Wednesday, October 16, 2013

Dive baby Dive!

"The Tank"
Today I finished my 23rd hyperbaric dive.  That means I have spent 46 hours in that tank and watched 90% of 23 movies.  Just once I would like to watch the end of a movie.  The plan is for 40 dives so I have 17 left.  They had told me not to expect much until about dive number 20.  I think I started to see some subtle changed around dive 18.  Now the changes are beginning to be more distinct and they are changes for the better Yeah!

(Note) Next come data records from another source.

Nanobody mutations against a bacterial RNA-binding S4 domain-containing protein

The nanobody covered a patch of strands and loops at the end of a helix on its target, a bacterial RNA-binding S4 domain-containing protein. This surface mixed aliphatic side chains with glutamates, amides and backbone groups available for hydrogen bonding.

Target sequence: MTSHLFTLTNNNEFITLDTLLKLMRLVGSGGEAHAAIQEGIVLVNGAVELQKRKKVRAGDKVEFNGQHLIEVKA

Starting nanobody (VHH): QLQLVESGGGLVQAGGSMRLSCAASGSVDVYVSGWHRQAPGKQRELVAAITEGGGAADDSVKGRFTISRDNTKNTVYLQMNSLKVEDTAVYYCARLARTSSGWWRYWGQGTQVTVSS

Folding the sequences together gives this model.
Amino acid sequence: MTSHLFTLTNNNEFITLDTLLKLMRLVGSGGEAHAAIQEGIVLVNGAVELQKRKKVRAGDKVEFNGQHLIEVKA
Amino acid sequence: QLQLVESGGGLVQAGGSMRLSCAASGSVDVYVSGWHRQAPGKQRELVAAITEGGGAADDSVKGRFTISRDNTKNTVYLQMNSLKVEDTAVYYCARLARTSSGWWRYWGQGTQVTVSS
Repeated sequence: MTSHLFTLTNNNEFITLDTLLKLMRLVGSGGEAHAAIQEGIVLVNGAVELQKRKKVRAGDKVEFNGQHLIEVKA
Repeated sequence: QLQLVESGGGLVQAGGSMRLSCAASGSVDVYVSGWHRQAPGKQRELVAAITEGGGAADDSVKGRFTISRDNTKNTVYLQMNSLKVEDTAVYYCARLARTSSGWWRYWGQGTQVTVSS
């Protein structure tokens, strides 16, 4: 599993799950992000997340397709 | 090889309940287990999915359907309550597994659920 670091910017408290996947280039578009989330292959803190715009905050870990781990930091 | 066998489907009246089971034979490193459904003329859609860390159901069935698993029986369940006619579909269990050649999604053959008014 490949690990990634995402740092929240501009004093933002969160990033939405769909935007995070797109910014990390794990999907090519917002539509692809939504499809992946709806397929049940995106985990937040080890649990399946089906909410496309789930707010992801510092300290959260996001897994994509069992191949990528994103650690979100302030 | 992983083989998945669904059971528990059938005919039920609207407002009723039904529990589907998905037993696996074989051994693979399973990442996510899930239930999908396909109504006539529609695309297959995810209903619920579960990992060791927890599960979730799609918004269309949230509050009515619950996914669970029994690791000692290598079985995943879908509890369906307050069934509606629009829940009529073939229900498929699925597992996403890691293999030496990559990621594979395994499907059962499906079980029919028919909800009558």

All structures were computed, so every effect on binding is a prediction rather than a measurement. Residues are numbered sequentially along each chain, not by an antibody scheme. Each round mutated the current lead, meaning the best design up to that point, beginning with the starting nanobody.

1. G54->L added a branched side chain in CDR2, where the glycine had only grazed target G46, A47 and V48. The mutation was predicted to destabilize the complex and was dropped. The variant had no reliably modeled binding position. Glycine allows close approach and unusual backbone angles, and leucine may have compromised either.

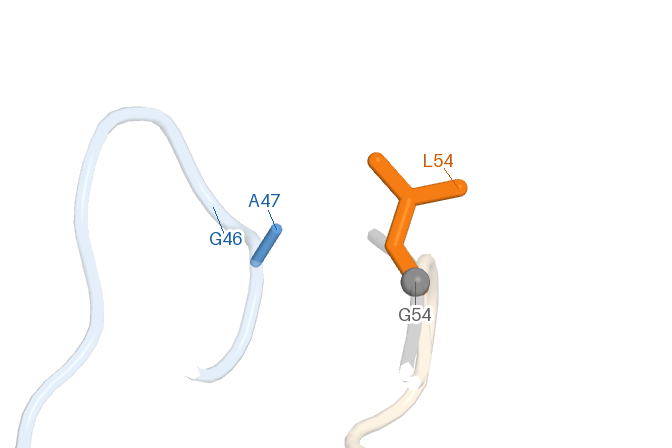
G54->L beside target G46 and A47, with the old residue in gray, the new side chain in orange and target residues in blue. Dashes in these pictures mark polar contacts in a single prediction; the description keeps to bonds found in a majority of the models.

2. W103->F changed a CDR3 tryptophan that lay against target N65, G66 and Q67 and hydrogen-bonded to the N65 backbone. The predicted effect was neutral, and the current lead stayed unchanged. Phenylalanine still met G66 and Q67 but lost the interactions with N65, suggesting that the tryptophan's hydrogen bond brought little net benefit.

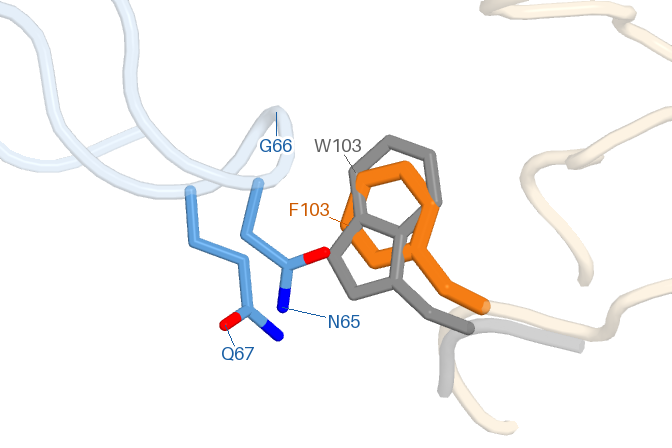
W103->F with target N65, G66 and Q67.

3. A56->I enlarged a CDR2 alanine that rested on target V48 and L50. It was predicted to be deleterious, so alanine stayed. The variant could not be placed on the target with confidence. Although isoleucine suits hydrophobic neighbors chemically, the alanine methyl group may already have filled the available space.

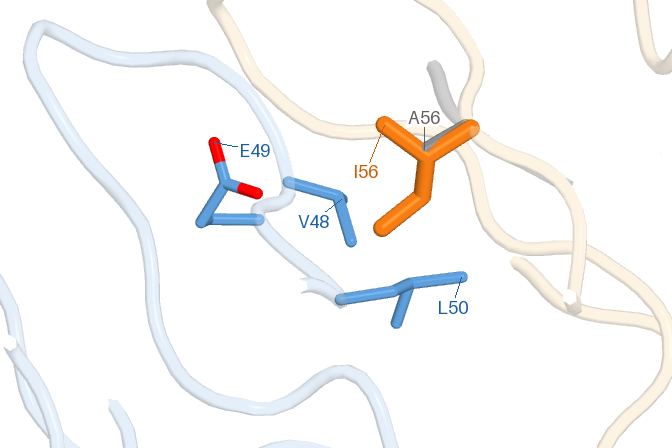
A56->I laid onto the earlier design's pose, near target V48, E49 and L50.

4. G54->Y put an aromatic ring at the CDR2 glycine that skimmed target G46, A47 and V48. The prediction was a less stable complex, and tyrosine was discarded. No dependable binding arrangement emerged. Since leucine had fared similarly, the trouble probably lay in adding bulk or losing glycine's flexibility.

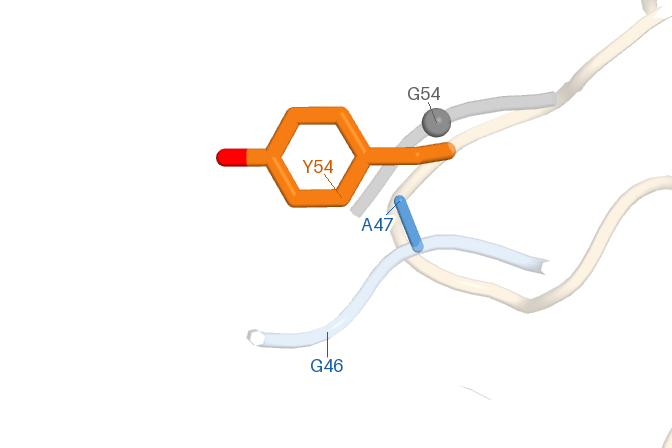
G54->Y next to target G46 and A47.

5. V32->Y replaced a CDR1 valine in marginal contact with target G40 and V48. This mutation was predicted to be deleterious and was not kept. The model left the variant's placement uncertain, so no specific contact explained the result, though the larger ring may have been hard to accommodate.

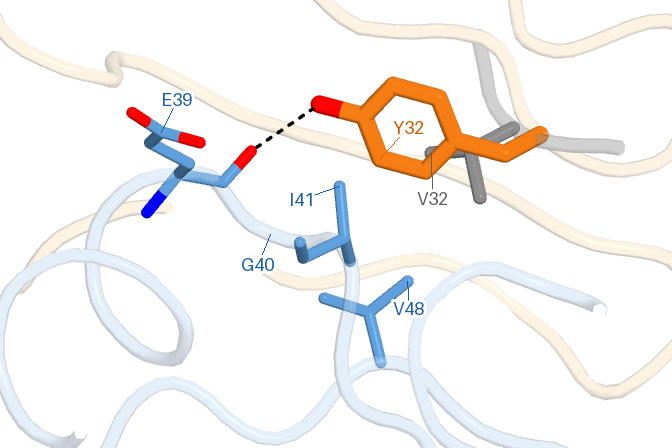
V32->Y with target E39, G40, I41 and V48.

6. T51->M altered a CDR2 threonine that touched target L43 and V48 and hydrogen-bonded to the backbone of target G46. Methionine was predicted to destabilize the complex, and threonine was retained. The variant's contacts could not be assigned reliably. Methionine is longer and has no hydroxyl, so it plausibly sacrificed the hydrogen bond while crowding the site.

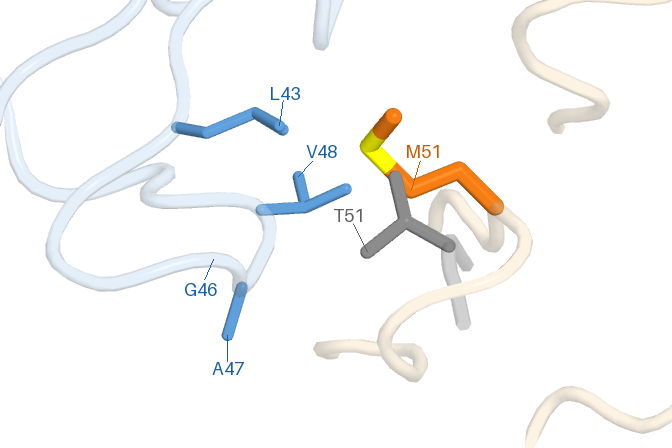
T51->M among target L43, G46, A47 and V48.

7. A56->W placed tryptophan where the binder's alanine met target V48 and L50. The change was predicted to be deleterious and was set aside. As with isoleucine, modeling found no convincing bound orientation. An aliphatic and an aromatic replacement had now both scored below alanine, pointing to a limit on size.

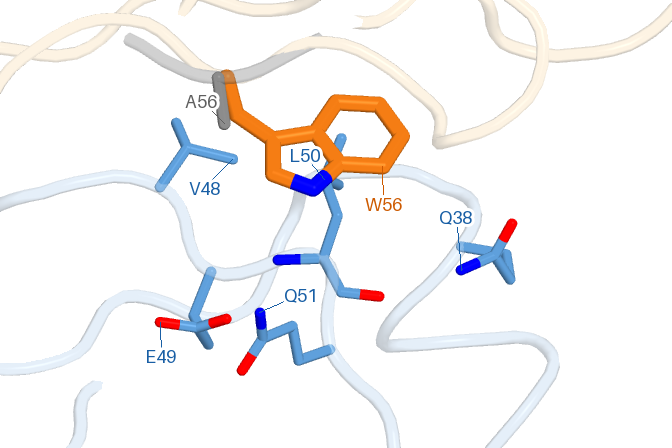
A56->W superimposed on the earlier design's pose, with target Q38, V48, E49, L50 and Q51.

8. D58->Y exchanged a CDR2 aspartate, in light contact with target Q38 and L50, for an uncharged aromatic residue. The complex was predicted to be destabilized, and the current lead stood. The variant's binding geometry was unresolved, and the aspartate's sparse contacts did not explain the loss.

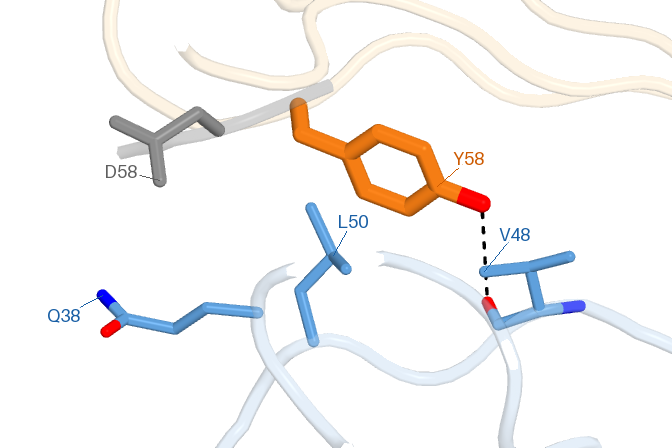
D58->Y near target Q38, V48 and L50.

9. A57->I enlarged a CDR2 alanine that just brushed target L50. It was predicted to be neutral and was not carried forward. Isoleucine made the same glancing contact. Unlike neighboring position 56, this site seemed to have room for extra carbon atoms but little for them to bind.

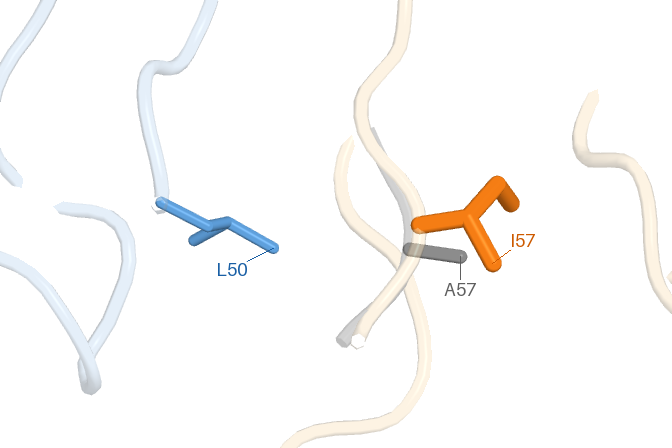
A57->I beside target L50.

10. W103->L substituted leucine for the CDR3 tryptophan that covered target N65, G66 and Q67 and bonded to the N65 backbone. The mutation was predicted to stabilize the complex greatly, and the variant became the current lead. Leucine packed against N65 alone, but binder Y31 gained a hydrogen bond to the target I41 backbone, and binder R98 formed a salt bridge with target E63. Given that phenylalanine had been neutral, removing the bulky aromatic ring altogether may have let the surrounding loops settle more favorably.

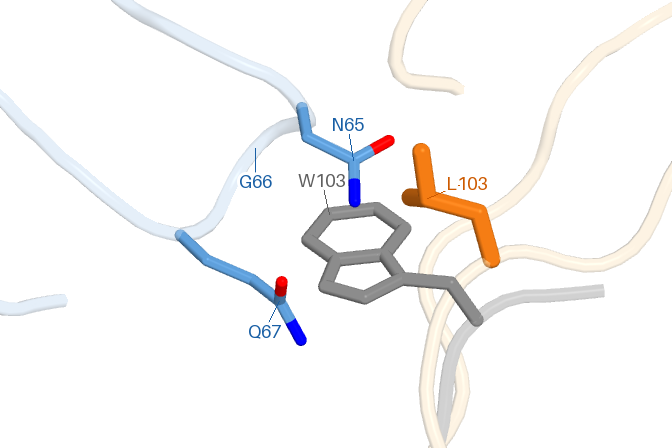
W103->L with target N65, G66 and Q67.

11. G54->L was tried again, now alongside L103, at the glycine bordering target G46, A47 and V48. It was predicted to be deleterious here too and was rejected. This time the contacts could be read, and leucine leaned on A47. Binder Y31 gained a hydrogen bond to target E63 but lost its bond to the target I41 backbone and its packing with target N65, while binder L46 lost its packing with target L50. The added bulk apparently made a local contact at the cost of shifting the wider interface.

The most important change is in my pain level.  Since about Mid July I have been living on a custom topical agent that I have formulated by my pharmacist.  If I don't keep my mouth constantly numb I have intense pain that is hard to describe.  I guess my best description is that it feels like someone is driving an ice pick through my ear into my tongue.  Not pleasant at all.  Speaking and eating add to the pain.  So, I live on Ibuprophen and Tylenol taken by the clock combined with my topical applied every two hours day and night.  Around dive 18 I noticed that I could go a little longer before running for my topical.  Next I started skipping ibuprophen doses when I was too busy to take them and... surviving.  Last night I woke up when the pain woke me and I thought "I could almost bear this without medication" but then I got up and took some anyway because I am a wimp.  Anyway, I am getting better and....I AM SO HAPPY!  I love hyperbaric therapy!

All the comforts of home
One of the interesting things about this whole journey are the people that you meet along the way.  When I began hyperbaric therapy I was diving with an ENT surgeon.  He was out walking his dog when suddenly he went blind in his left eye.  He ran to the doctor and the found that his left retina had lost all of it's blood supply.  They didn't know if it was a stroke or some other reason that caused the blood to quit flowing.  They rushed him to hyperbaric.  His wife told me that they couldn't locate their home teachers so they asked the on-call wound care physician and the hyperbaric tech to give him a blessing. (I love living in Utah where you could make such a request and have a high probability that they would both be worthy priesthood holders)  So, they gave him a priesthood blessing and put him in the tank.  After his second dive 75% of his vision suddenly re-appeared.  Subsequent dives continued to show improvement until all he had left was a small dark spot in the center.  Another fellow in the chamber knelt down in his workshop and cut his knee.  He didn't think much about it until a week later when it started to swell and get red lines.  He went to the ER and they began treating him for cellulitus.  As he was waiting for another treatment a surgeon happened by, not called for, looked at his leg and said, "This isn't cellulitus, it's flesh eating bacteria!"  They took him right into surgery and thanks to their skills and hyperbaric it looks like he won't lose his leg.  Anyway, the stories go on and on.
Look what we found in the packing peanuts!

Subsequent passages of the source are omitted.